Kimseye kendimizi beğendirmek gibi bir derdimiz yok. Ne kadar çok kişi eleştirirse, ne kadar doğru yolda olduğumuzu anlarız. Çünkü doğru olanın destekçisi pek olmaz. O yapayalnızdır.
Konuya devam edeceğiz inşaallah
Vesselam
Hocam yalnız değilsiniz. Gıda konularında hep en keskin ama üstü kapalı çözüm olarak değindiğiniz Bu milletin sesini yükseltmesi 15 temmuz gibi sokaklara çıkmasını açıklayın Eylem yapalım, bildiri yapalım imza toplayalım, bunların düzenlemesini fikirlerinizi bize bildirin bu konu hakkında yazılar yazın. Sivil toplum örgütlerini haber edelim aynı anda farklı yerlerde belli bir süre diretelim. Parça parça bu reisi ve milleti 16 nisan öncesi reklamıyla tehdit eden ülker şerefsizini devreden çıkaralım. Diğer gıda teröristlerini bastıralım. Müslüman gıdacıları teşvik edelim,
Bu arada Reis'in bu sözünü Yiğit Bulut da çok kullanır.

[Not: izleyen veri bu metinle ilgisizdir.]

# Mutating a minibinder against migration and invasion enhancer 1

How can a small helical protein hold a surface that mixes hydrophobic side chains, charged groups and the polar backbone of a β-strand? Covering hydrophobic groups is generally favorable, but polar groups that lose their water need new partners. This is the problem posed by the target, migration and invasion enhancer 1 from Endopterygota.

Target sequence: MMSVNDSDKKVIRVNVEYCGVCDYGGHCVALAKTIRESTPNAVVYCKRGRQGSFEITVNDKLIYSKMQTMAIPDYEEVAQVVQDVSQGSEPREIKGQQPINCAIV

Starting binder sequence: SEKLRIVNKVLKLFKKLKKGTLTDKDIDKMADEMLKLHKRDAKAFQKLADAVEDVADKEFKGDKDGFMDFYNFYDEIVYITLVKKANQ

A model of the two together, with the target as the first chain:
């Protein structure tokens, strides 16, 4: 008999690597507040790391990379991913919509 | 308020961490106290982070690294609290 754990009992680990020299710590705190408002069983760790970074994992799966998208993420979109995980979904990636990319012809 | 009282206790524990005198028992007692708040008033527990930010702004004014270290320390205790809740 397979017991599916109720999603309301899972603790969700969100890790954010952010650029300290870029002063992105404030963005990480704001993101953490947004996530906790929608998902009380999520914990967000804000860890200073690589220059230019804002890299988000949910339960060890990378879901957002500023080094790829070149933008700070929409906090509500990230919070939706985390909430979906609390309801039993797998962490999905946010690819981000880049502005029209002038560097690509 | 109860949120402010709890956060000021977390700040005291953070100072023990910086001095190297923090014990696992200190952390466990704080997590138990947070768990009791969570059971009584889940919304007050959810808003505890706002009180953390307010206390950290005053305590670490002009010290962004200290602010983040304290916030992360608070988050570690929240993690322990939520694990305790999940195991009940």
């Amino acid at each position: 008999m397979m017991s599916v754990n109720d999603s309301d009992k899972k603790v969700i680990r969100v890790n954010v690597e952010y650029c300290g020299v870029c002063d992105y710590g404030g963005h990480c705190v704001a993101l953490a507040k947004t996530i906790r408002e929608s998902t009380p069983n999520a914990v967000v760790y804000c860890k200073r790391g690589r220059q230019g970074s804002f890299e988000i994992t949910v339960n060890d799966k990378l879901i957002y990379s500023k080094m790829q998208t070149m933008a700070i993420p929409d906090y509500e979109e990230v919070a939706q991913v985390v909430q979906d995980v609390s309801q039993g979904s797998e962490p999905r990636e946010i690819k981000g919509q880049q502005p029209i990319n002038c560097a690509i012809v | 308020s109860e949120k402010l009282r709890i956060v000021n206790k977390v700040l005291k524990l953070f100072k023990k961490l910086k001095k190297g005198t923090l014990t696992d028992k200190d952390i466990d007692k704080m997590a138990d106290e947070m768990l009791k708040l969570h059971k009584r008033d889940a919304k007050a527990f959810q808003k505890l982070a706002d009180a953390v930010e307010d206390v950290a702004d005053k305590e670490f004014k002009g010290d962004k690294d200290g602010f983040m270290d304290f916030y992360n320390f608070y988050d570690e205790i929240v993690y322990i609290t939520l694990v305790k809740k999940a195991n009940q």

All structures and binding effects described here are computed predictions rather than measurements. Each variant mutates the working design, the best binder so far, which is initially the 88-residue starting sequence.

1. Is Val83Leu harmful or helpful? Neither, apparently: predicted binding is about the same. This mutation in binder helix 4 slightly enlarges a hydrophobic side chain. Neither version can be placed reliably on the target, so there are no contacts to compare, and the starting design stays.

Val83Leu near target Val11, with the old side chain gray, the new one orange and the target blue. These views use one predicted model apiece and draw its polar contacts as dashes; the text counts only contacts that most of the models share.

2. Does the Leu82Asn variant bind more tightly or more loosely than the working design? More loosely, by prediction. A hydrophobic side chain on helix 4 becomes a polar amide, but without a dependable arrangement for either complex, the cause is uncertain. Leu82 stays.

Sedat Peker Reis'in dediği gibi; Doğruların gözle görülmeyen orduları vardır.. Yanlız değilsiniz hocam.. Allah sizden razı olsun.

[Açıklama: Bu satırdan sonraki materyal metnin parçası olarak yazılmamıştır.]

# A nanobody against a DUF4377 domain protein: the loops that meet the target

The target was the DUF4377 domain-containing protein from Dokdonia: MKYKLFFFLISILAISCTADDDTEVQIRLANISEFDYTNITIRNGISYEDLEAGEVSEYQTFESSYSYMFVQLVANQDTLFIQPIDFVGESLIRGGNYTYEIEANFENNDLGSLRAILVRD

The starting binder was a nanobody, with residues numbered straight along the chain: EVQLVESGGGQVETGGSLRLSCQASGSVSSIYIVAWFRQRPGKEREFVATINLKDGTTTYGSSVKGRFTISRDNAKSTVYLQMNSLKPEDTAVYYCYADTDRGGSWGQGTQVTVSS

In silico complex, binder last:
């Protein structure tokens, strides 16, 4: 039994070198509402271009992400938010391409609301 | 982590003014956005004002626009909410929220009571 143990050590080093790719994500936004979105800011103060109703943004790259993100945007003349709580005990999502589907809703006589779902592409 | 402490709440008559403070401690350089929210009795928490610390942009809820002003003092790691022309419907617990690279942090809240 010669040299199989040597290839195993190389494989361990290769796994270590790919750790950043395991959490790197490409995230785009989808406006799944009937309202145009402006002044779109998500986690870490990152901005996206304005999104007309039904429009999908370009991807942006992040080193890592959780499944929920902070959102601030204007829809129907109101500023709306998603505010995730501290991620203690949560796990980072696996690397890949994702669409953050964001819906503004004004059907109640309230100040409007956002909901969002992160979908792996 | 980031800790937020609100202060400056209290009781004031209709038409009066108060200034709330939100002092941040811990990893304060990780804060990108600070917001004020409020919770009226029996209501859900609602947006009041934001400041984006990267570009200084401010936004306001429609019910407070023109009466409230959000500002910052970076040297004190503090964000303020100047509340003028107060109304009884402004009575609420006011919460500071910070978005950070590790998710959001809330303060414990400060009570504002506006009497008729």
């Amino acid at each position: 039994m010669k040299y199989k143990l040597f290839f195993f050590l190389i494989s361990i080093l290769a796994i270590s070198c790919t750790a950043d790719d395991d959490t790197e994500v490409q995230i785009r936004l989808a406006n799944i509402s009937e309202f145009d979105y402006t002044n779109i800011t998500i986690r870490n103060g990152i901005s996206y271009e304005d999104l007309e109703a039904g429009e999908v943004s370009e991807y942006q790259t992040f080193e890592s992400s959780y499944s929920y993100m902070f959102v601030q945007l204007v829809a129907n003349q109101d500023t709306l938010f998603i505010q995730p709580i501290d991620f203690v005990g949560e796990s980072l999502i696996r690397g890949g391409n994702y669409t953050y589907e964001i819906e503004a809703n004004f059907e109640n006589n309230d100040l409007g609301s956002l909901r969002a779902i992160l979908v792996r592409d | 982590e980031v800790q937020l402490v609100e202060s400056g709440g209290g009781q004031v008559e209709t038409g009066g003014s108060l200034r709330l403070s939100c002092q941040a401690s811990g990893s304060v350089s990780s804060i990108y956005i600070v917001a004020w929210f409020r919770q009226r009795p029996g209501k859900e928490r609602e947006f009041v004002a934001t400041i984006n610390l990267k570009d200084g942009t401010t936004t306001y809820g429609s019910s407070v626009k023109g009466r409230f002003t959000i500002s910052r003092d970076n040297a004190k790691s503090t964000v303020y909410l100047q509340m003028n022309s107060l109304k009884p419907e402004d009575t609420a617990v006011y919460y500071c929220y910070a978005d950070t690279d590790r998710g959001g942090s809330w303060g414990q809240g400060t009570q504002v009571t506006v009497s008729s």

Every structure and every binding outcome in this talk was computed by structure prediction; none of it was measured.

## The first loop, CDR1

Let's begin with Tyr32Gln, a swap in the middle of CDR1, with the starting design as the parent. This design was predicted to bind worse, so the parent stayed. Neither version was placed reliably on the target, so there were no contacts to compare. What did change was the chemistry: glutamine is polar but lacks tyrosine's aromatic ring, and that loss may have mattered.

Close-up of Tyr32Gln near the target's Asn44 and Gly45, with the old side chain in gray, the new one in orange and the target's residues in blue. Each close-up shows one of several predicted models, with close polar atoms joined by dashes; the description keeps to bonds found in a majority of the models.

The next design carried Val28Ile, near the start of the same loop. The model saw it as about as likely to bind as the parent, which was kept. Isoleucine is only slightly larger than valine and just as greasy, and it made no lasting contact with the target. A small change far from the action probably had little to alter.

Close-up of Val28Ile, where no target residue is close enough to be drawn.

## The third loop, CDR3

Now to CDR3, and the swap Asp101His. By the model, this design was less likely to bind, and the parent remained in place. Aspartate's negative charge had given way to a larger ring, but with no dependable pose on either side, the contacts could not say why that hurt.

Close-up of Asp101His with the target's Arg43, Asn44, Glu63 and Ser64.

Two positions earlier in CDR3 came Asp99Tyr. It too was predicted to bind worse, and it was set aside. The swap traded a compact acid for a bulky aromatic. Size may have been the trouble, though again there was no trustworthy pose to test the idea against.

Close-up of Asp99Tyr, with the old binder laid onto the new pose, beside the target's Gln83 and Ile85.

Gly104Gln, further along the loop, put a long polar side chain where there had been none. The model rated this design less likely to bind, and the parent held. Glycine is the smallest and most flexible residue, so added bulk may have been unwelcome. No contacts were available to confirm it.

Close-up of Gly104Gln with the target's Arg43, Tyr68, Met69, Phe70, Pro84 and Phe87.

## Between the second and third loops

'Ya kafaları basmıyor, ya da iyi niyetli değiller…' evet bir kısmının kafaları basmıyor bir kısmınında niyeti kötü. bence sektörde olanların niyeti kötü onların kafaları basıyor ama bile bile yapıyorlar. kafaları basmayanların da kafalarını bastırmaya niyetleri yok düşünmüyorlar sorgulama melekelerini yitirmişler.
'Ne yazarsan yaz, ne söylersen söyle, kişi kapasitesi kadar anlar.' sözünüz çok doğru. ayrıca gerçeği duymak bilmek de istemiyor milletimiz. işimize gelmiyor hakikat . çünkü kabul ederlerse harekete geçmek zorunda kalacaklar.